- The problem:
Leaving out the pictures, copy each record below exactly.
··· The data ···
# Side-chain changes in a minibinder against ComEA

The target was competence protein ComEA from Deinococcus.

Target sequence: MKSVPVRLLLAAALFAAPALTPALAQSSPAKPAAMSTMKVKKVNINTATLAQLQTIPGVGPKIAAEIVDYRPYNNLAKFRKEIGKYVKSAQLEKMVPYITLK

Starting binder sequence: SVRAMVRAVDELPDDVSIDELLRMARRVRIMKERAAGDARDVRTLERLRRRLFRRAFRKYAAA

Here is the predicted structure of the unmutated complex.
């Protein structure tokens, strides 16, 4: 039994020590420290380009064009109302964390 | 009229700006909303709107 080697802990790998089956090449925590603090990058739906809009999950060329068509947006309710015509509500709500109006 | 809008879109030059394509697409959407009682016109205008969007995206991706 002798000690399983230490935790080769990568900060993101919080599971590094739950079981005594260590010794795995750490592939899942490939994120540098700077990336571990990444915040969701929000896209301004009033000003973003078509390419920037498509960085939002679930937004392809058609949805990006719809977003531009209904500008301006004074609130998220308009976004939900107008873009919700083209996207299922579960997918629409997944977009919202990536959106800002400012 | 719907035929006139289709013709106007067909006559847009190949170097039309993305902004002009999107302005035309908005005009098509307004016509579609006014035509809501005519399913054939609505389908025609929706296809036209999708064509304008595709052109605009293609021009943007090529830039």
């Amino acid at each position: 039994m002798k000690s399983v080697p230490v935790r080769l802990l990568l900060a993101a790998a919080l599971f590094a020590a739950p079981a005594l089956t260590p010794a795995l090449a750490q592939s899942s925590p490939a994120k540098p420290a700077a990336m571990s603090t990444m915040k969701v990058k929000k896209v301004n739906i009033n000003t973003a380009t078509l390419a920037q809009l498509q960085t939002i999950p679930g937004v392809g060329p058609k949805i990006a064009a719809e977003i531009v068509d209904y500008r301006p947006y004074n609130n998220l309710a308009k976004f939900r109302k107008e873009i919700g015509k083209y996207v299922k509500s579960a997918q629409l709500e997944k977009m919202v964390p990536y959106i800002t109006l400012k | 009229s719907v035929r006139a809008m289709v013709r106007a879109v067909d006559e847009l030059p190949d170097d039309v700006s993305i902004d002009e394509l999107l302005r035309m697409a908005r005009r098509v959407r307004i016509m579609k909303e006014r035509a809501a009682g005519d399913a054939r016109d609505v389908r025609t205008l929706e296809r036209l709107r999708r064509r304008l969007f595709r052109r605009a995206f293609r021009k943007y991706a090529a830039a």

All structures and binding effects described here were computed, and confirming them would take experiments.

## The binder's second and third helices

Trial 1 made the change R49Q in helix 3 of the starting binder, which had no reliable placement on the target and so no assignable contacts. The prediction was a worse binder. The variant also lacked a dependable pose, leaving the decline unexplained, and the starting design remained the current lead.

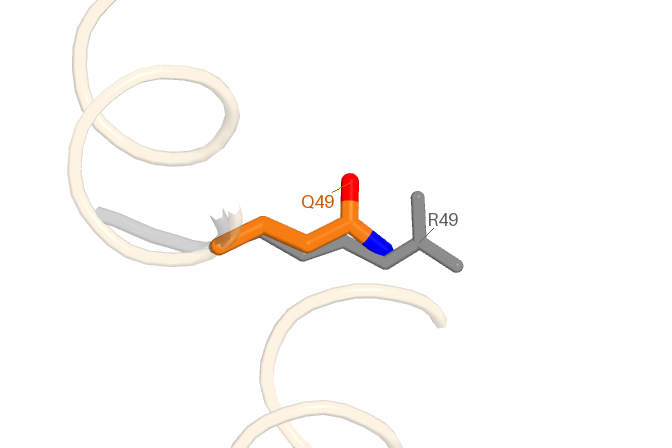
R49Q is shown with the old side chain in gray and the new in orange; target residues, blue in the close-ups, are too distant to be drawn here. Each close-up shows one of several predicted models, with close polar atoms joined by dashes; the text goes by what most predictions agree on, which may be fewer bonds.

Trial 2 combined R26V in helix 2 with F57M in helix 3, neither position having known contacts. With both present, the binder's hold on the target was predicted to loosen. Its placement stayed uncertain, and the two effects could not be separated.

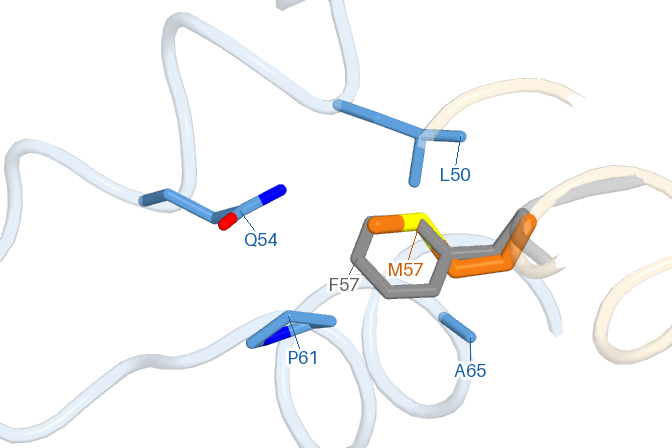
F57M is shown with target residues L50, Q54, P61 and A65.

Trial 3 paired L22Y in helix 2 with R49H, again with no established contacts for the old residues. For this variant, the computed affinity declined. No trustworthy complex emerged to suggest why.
···
- Response to this task:
# Side-chain changes in a minibinder against ComEA

The target was competence protein ComEA from Deinococcus.

Target sequence: MKSVPVRLLLAAALFAAPALTPALAQSSPAKPAAMSTMKVKKVNINTATLAQLQTIPGVGPKIAAEIVDYRPYNNLAKFRKEIGKYVKSAQLEKMVPYITLK

Starting binder sequence: SVRAMVRAVDELPDDVSIDELLRMARRVRIMKERAAGDARDVRTLERLRRRLFRRAFRKYAAA

Here is the predicted structure of the unmutated complex.
């Protein structure tokens, strides 16, 4: 039994020590420290380009064009109302964390 | 009229700006909303709107 080697802990790998089956090449925590603090990058739906809009999950060329068509947006309710015509509500709500109006 | 809008879109030059394509697409959407009682016109205008969007995206991706 002798000690399983230490935790080769990568900060993101919080599971590094739950079981005594260590010794795995750490592939899942490939994120540098700077990336571990990444915040969701929000896209301004009033000003973003078509390419920037498509960085939002679930937004392809058609949805990006719809977003531009209904500008301006004074609130998220308009976004939900107008873009919700083209996207299922579960997918629409997944977009919202990536959106800002400012 | 719907035929006139289709013709106007067909006559847009190949170097039309993305902004002009999107302005035309908005005009098509307004016509579609006014035509809501005519399913054939609505389908025609929706296809036209999708064509304008595709052109605009293609021009943007090529830039």
């Amino acid at each position: 039994m002798k000690s399983v080697p230490v935790r080769l802990l990568l900060a993101a790998a919080l599971f590094a020590a739950p079981a005594l089956t260590p010794a795995l090449a750490q592939s899942s925590p490939a994120k540098p420290a700077a990336m571990s603090t990444m915040k969701v990058k929000k896209v301004n739906i009033n000003t973003a380009t078509l390419a920037q809009l498509q960085t939002i999950p679930g937004v392809g060329p058609k949805i990006a064009a719809e977003i531009v068509d209904y500008r301006p947006y004074n609130n998220l309710a308009k976004f939900r109302k107008e873009i919700g015509k083209y996207v299922k509500s579960a997918q629409l709500e997944k977009m919202v964390p990536y959106i800002t109006l400012k | 009229s719907v035929r006139a809008m289709v013709r106007a879109v067909d006559e847009l030059p190949d170097d039309v700006s993305i902004d002009e394509l999107l302005r035309m697409a908005r005009r098509v959407r307004i016509m579609k909303e006014r035509a809501a009682g005519d399913a054939r016109d609505v389908r025609t205008l929706e296809r036209l709107r999708r064509r304008l969007f595709r052109r605009a995206f293609r021009k943007y991706a090529a830039a």

All structures and binding effects described here were computed, and confirming them would take experiments.

## The binder's second and third helices

Trial 1 made the change R49Q in helix 3 of the starting binder, which had no reliable placement on the target and so no assignable contacts. The prediction was a worse binder. The variant also lacked a dependable pose, leaving the decline unexplained, and the starting design remained the current lead.

R49Q is shown with the old side chain in gray and the new in orange; target residues, blue in the close-ups, are too distant to be drawn here. Each close-up shows one of several predicted models, with close polar atoms joined by dashes; the text goes by what most predictions agree on, which may be fewer bonds.

Trial 2 combined R26V in helix 2 with F57M in helix 3, neither position having known contacts. With both present, the binder's hold on the target was predicted to loosen. Its placement stayed uncertain, and the two effects could not be separated.

F57M is shown with target residues L50, Q54, P61 and A65.

Trial 3 paired L22Y in helix 2 with R49H, again with no established contacts for the old residues. For this variant, the computed affinity declined. No trustworthy complex emerged to suggest why.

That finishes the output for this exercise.